Note that the integrals for some of the resonances in the 1H NMR spectrum are higher than they should be due to the shear number of hydrogens in this compound (this is not uncommon). You should make the following corrections to the spectrum before analyzing it.
The integral for the resonance at approximately 2.2 should be 6 (not 6.6).
The integral for the resonance at approximately 1.5 should be 6 (not 6.7).
The integral for the resonance at approximately 1.2 should be 60 (not 66.8).
The integral for the resonance at approximately 0.8 should be 9 (not 9.9).

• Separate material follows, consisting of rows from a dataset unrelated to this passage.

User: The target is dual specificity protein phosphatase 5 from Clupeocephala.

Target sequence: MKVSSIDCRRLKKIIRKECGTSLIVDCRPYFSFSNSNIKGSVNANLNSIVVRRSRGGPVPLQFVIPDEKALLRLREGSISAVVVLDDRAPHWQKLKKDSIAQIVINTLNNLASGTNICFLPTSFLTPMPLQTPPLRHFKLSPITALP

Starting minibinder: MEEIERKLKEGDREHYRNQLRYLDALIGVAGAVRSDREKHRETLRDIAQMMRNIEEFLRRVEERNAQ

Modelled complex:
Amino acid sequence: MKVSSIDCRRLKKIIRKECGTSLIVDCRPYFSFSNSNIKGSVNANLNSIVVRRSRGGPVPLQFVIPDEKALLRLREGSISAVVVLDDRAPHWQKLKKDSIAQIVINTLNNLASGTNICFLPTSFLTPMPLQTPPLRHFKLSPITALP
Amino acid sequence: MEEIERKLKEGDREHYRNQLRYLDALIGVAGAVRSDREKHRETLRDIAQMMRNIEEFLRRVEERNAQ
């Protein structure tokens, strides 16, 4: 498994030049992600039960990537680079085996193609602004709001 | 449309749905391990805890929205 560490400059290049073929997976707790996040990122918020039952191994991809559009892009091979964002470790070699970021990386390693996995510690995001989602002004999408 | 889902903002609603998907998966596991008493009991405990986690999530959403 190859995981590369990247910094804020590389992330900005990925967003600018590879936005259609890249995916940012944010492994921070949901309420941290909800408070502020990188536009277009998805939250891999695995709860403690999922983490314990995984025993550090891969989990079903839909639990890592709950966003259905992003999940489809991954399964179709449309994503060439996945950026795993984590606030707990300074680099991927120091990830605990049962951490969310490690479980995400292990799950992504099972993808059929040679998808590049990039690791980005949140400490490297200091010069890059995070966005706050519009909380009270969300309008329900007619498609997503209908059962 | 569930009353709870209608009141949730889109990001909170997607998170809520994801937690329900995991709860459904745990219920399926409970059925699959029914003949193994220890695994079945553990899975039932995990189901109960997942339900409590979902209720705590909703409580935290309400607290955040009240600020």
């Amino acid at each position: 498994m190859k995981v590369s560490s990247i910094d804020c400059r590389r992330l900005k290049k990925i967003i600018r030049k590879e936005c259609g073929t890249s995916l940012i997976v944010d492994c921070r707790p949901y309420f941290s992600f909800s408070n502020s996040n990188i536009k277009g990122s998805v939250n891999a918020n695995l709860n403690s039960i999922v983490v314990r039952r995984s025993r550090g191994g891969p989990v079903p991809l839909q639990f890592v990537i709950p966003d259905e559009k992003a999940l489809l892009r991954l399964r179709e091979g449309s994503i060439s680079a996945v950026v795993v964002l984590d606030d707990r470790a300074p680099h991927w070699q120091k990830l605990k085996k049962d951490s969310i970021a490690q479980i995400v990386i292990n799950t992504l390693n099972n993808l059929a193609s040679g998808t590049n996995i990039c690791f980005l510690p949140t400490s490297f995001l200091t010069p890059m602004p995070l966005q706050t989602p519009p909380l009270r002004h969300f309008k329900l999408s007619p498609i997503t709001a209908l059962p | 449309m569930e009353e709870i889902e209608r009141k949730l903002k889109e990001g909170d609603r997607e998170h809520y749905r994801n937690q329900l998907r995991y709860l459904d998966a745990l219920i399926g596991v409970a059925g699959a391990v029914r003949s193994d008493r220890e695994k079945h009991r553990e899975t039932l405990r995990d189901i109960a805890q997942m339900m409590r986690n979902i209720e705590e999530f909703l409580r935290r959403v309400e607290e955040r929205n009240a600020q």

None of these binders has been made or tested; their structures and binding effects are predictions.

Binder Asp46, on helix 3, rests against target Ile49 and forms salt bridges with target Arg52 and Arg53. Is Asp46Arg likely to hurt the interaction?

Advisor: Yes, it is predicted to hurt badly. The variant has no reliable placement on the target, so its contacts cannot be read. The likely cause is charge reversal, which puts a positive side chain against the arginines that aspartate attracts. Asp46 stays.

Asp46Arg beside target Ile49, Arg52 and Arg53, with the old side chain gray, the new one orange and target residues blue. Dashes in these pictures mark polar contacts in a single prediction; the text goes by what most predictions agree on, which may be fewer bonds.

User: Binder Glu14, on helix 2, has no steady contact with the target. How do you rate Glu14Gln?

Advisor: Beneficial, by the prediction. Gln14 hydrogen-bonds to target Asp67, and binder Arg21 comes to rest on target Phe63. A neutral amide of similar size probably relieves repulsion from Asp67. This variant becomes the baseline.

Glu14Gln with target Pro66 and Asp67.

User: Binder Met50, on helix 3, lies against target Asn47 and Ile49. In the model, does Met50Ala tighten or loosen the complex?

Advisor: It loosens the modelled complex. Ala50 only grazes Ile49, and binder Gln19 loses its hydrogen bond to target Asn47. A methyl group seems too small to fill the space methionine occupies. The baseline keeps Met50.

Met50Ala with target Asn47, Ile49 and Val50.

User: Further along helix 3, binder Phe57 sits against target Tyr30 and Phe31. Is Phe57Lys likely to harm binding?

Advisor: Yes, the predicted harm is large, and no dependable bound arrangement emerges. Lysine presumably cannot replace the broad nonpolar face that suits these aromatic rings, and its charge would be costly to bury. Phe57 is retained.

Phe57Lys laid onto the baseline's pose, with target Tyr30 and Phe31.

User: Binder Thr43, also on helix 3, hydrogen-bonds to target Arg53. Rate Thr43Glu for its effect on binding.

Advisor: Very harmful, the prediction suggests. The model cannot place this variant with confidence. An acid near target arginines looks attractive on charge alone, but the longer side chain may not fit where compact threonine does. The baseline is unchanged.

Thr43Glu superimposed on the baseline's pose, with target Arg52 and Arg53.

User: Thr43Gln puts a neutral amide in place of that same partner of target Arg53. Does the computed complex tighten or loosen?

1. For the pair of doublet of doublets centered at 4.18 ppm extract all relevant coupling constants from the table and then draw a splitting tree
leading to each doublet of doublet. Clearly label what the coupling constants are on each splitting tree (see Figure 8.15 on page 159 of the
lab text for an example)
2. What multiplicity would you predict the resonance centered at 5.2 ppm to be? (e.g. a doublet of doublet, a quartet of quartets, etc.)

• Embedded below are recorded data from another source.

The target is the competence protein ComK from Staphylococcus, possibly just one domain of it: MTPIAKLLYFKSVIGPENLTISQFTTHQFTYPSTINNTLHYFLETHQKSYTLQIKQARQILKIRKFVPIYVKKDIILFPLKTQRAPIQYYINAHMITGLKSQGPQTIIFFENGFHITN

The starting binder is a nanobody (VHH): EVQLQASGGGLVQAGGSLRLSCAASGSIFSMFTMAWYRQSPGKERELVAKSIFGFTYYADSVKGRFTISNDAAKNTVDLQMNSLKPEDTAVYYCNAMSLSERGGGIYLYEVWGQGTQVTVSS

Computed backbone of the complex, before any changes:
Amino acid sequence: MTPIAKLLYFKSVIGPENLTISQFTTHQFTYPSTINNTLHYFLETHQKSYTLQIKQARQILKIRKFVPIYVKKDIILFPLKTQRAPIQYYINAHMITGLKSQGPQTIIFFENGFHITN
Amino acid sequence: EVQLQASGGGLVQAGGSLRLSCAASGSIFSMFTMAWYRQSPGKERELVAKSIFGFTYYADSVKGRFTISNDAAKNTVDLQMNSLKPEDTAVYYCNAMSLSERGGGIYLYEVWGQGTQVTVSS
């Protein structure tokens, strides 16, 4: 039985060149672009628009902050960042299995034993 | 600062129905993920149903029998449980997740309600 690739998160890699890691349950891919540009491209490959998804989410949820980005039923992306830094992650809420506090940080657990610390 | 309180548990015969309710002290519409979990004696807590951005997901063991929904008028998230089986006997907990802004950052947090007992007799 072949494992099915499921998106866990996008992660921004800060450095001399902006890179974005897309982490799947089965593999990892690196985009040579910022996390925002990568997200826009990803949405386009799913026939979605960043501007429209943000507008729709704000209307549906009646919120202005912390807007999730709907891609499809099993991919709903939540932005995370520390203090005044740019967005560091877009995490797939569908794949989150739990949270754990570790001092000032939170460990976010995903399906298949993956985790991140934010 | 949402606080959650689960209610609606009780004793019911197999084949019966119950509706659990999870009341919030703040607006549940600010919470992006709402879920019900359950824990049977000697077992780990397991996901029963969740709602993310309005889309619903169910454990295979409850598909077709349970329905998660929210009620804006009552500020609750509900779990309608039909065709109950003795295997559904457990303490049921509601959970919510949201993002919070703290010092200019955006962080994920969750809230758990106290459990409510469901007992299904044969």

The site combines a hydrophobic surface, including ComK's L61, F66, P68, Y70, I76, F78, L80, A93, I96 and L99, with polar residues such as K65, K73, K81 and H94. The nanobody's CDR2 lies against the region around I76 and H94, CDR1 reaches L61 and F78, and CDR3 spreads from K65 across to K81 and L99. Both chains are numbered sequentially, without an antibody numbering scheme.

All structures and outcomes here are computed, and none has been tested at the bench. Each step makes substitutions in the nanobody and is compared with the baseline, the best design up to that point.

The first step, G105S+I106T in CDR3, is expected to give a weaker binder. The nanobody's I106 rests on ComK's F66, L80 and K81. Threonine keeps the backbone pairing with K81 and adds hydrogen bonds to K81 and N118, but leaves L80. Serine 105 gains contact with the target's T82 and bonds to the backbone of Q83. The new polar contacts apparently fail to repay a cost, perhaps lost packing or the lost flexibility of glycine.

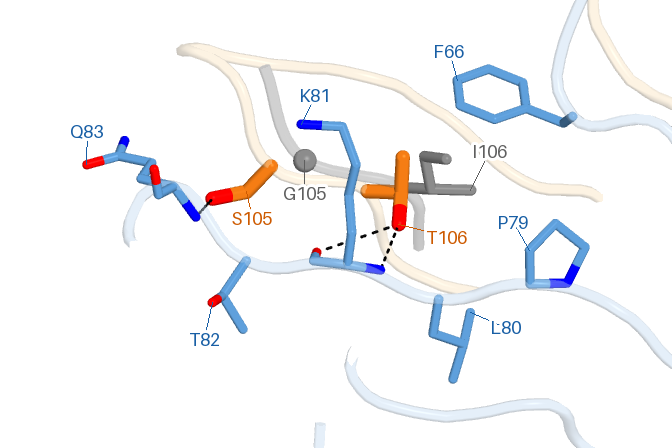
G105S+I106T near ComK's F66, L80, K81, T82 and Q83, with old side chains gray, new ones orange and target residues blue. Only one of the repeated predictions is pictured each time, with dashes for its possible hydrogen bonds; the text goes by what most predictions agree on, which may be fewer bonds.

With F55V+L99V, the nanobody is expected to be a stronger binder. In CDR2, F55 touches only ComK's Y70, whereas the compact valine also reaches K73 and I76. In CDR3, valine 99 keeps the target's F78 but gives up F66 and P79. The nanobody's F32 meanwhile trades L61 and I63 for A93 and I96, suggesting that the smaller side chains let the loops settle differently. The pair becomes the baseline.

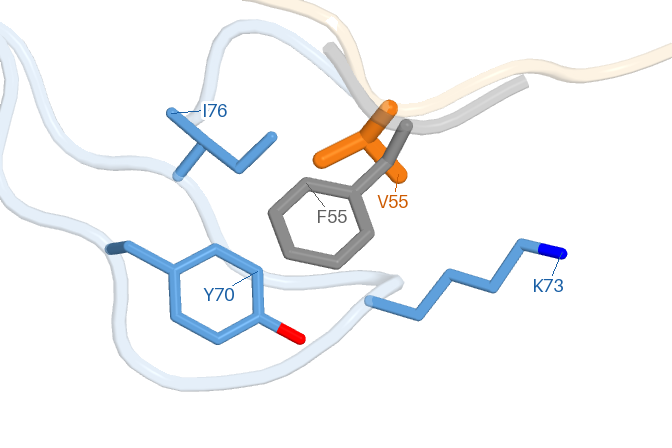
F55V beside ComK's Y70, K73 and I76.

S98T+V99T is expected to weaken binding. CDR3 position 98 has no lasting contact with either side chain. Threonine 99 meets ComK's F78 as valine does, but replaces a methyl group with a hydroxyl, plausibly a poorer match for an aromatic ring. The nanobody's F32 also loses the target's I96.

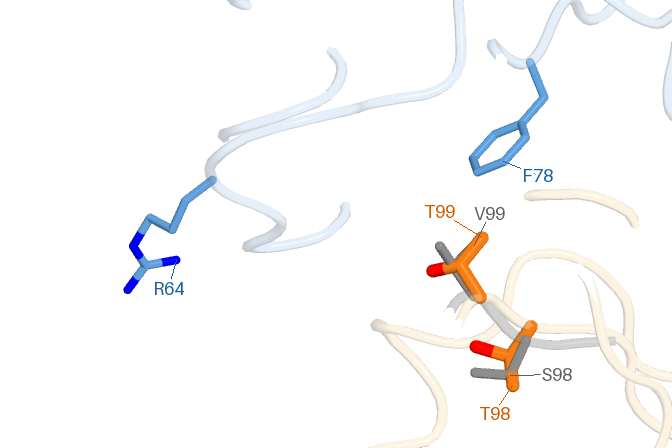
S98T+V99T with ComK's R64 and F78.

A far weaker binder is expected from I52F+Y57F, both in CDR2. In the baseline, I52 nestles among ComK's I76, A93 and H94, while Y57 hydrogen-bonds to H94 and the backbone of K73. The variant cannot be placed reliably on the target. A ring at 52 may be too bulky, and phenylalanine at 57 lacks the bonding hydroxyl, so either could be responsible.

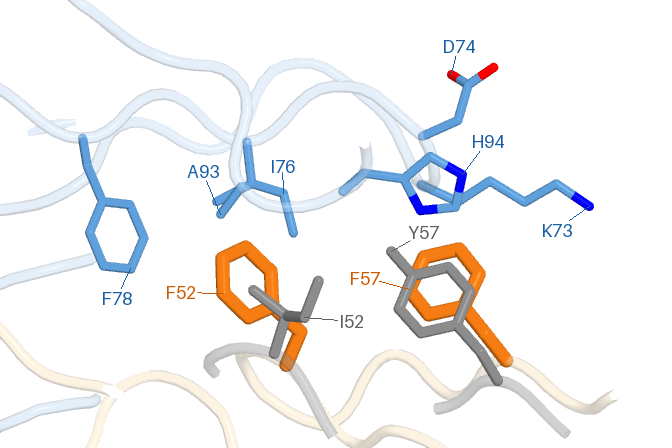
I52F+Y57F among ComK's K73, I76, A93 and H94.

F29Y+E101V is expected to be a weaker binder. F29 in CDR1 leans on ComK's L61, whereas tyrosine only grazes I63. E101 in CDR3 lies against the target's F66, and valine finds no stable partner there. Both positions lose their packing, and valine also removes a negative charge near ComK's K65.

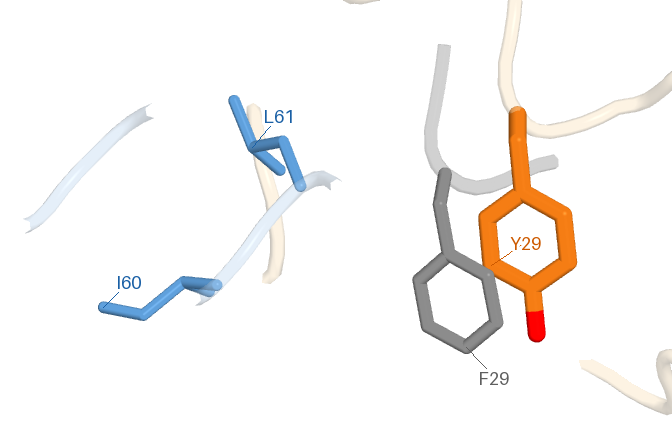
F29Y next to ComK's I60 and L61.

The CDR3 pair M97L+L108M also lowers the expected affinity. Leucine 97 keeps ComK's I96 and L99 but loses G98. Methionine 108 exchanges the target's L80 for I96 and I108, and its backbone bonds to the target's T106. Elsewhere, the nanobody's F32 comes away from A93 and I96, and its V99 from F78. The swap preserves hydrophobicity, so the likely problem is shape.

3. Based on the coupling constants you extracted in Part 1, use the online "Multiplet Maker" given on page 8 of the September 13th lecture slides to
calculate what the multiplet at 5.2 ppm should actually look like. Does the multiplet observed in the 1H NMR spectrum resemble what the "Multiplet Maker" predicted? Before answering, consider that small peaks might be "hidden" by larger peaks, especially when one considers that NONE of the resonances you observe in 1H NMR spectrum show up as single lines (as shown in the predicted multiplet) with no shape.